»Wenn also die Leute, die wussten, wie man Blutringe fertigt und was immer höhere Magie sonst noch bedeutete, gestorben sind, ohne dieses Wissen weiterzugeben…«
»… sei es, weil sie niemandem genug trauten, um ihn zu unterweisen, sei es, dass sie niemals jemanden fanden, der begabt genug für eine Unterweisung gewesen wäre…«
»…ist es verloren.« Lorkin blickte nachdenklich drein – und definitiv nicht gelangweilt, wie Dannyl mit Erleichterung feststellte. Der junge Magier richtete seine Aufmerksamkeit auf den dritten Stapel.

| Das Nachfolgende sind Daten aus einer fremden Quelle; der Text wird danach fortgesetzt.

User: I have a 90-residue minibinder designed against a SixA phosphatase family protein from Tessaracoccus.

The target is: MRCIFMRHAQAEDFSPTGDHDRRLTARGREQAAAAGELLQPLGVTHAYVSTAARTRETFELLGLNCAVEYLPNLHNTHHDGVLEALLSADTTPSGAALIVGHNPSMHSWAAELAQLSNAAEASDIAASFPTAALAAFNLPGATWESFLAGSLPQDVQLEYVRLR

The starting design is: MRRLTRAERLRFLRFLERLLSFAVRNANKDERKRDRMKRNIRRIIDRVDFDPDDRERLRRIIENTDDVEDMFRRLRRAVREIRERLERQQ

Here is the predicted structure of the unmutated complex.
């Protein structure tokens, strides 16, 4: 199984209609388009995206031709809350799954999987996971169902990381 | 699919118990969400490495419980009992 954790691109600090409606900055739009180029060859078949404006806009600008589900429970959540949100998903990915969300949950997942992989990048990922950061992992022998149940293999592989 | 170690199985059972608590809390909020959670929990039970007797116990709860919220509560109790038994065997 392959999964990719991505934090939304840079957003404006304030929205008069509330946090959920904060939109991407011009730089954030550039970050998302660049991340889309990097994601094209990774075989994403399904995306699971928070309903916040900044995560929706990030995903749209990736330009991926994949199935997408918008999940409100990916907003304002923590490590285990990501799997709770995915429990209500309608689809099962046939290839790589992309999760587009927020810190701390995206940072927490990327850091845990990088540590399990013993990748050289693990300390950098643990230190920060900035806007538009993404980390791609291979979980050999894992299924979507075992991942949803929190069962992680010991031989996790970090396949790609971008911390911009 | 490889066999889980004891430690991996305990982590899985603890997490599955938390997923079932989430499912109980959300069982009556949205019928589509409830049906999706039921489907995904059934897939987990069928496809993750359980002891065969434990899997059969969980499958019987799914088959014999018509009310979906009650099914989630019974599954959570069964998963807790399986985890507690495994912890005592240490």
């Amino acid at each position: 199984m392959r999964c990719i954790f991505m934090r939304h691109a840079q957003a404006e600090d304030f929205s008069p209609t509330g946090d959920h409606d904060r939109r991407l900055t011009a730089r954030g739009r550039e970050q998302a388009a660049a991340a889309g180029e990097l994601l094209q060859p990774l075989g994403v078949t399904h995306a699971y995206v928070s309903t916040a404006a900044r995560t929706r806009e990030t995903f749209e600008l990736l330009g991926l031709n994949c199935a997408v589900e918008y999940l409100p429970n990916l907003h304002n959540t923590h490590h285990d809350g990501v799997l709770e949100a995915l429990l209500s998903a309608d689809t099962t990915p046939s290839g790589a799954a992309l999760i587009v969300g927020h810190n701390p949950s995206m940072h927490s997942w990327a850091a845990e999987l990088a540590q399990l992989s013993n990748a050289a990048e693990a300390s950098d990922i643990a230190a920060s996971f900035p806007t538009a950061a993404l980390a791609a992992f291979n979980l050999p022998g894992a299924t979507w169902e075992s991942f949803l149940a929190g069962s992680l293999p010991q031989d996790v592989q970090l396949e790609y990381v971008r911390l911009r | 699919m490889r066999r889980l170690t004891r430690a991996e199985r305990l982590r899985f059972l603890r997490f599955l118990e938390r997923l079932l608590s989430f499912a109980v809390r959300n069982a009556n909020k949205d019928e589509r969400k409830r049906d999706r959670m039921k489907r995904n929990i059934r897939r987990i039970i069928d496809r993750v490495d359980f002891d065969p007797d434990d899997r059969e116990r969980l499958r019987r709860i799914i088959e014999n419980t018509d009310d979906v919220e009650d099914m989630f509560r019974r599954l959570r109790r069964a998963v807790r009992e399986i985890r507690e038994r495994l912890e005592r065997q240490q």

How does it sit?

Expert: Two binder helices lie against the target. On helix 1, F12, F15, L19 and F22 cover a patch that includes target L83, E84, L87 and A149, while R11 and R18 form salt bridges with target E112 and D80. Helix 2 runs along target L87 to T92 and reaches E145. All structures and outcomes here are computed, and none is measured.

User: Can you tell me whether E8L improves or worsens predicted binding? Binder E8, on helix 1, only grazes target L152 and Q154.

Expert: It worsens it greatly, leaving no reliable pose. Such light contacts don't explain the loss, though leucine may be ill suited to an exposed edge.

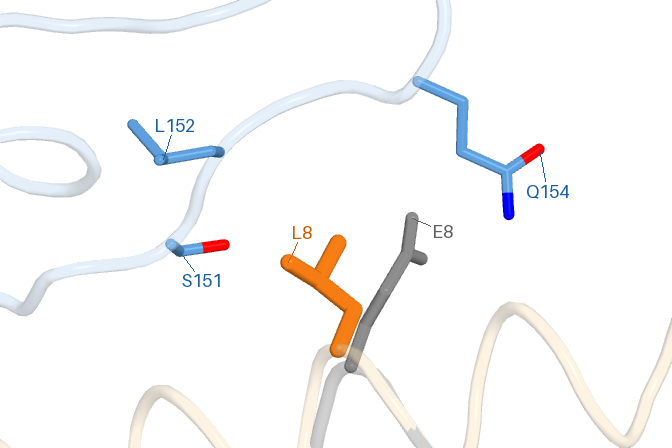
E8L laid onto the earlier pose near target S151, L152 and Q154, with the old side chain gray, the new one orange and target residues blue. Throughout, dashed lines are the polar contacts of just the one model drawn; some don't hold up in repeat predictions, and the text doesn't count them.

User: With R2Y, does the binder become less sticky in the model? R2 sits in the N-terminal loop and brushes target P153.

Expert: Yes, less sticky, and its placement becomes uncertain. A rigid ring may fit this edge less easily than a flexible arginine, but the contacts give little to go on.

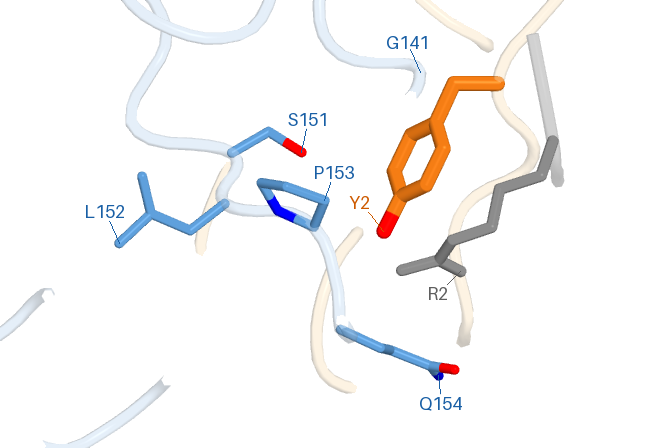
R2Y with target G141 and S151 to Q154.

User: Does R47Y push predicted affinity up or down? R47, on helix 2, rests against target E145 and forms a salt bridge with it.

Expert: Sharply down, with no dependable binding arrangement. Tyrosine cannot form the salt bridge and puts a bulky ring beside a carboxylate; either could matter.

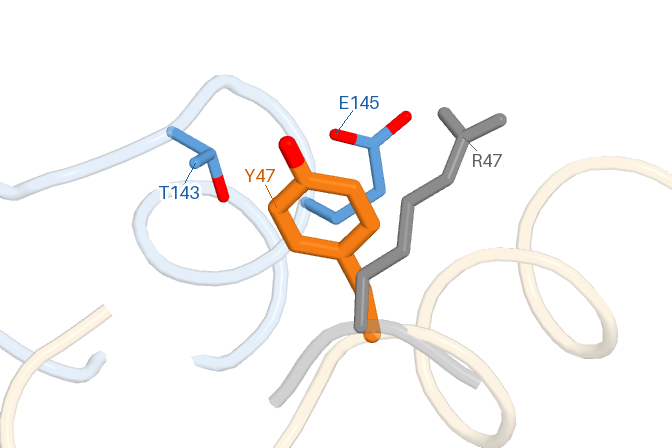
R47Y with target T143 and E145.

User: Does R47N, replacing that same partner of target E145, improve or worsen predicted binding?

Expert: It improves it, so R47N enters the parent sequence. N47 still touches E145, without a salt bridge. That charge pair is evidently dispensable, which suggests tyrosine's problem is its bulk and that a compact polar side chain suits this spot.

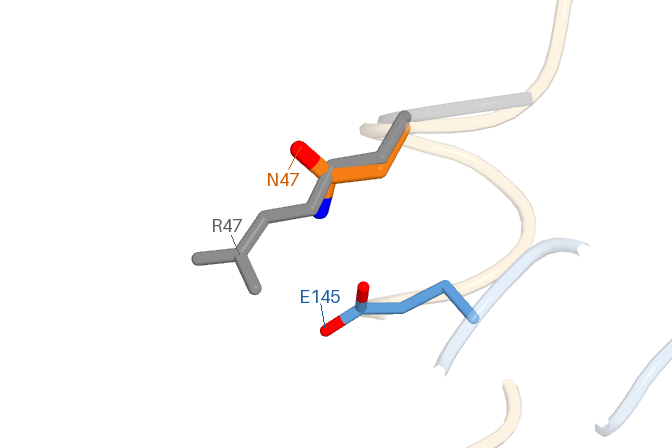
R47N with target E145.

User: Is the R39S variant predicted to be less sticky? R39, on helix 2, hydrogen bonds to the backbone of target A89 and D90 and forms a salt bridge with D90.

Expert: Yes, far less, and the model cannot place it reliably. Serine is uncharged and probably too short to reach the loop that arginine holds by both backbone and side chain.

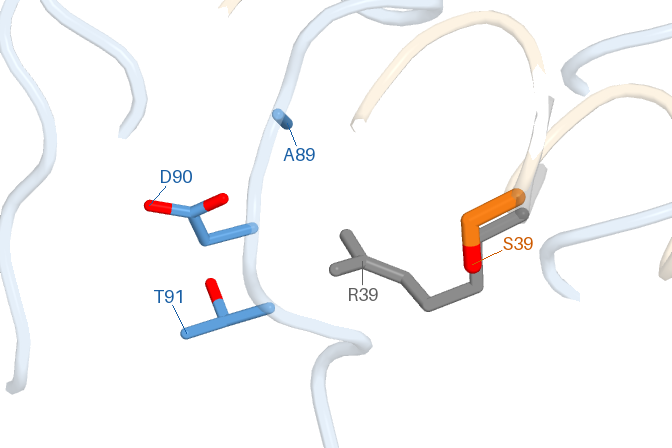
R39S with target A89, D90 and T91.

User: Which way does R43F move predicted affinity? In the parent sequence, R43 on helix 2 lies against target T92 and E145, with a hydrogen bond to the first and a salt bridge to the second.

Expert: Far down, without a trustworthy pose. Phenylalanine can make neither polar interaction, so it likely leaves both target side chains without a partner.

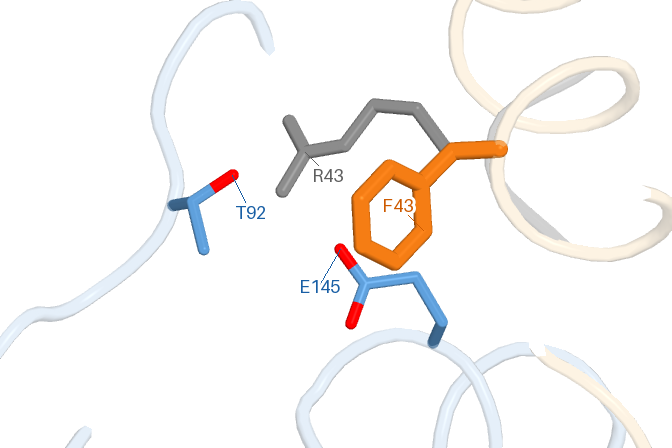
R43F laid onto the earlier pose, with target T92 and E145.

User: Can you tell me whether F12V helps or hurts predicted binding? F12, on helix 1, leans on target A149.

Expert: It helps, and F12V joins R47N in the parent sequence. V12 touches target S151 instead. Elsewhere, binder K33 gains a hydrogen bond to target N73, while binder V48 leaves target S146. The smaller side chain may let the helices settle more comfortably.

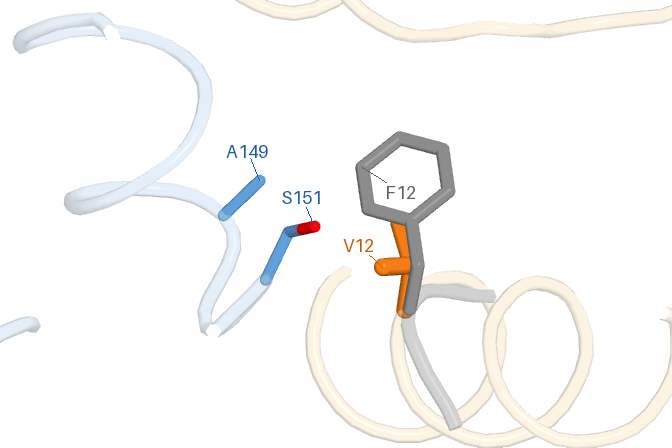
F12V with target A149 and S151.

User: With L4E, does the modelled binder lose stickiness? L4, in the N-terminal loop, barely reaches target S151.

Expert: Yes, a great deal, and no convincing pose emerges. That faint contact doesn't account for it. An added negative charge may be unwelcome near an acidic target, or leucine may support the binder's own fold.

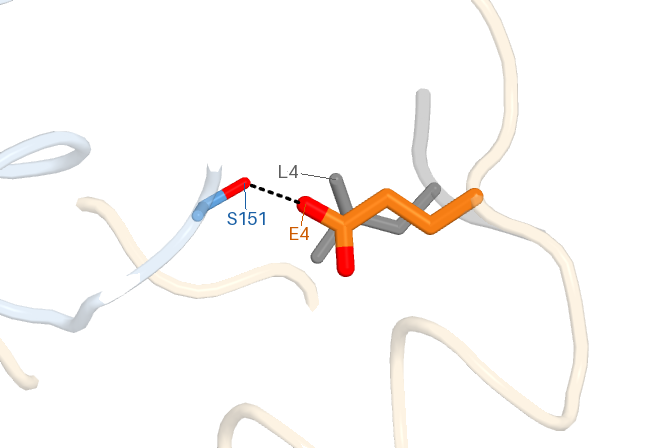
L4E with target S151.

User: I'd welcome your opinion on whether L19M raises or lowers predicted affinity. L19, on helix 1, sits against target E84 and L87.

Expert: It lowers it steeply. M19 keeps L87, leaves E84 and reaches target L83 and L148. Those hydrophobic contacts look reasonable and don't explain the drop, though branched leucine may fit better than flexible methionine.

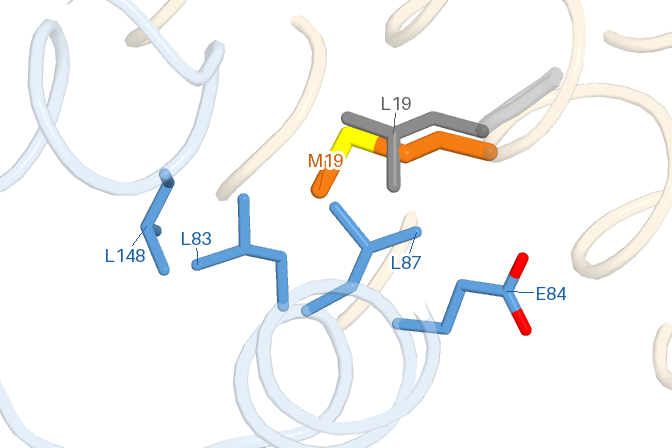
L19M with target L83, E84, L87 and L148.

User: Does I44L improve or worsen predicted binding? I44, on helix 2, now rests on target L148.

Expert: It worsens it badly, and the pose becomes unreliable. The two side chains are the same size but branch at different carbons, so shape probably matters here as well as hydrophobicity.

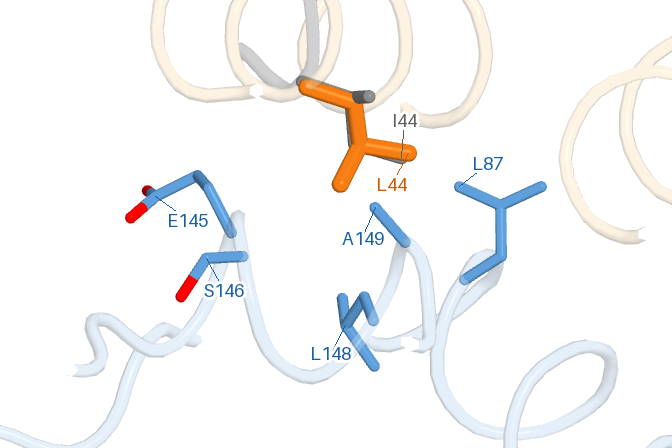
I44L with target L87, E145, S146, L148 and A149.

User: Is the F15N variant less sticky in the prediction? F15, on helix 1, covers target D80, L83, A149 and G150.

»Drei Jahrhunderte sachakanischer Herrschaft«, erklärte Dannyl. »Ich habe die Informationen, die wir über diese Zeit haben, mehr als verdoppelt, obwohl das nicht schwer war, weil es vorher so wenig darüber gab.«
»Als Kyralier Sklaven waren«, sagte Lorkin mit grimmiger Miene.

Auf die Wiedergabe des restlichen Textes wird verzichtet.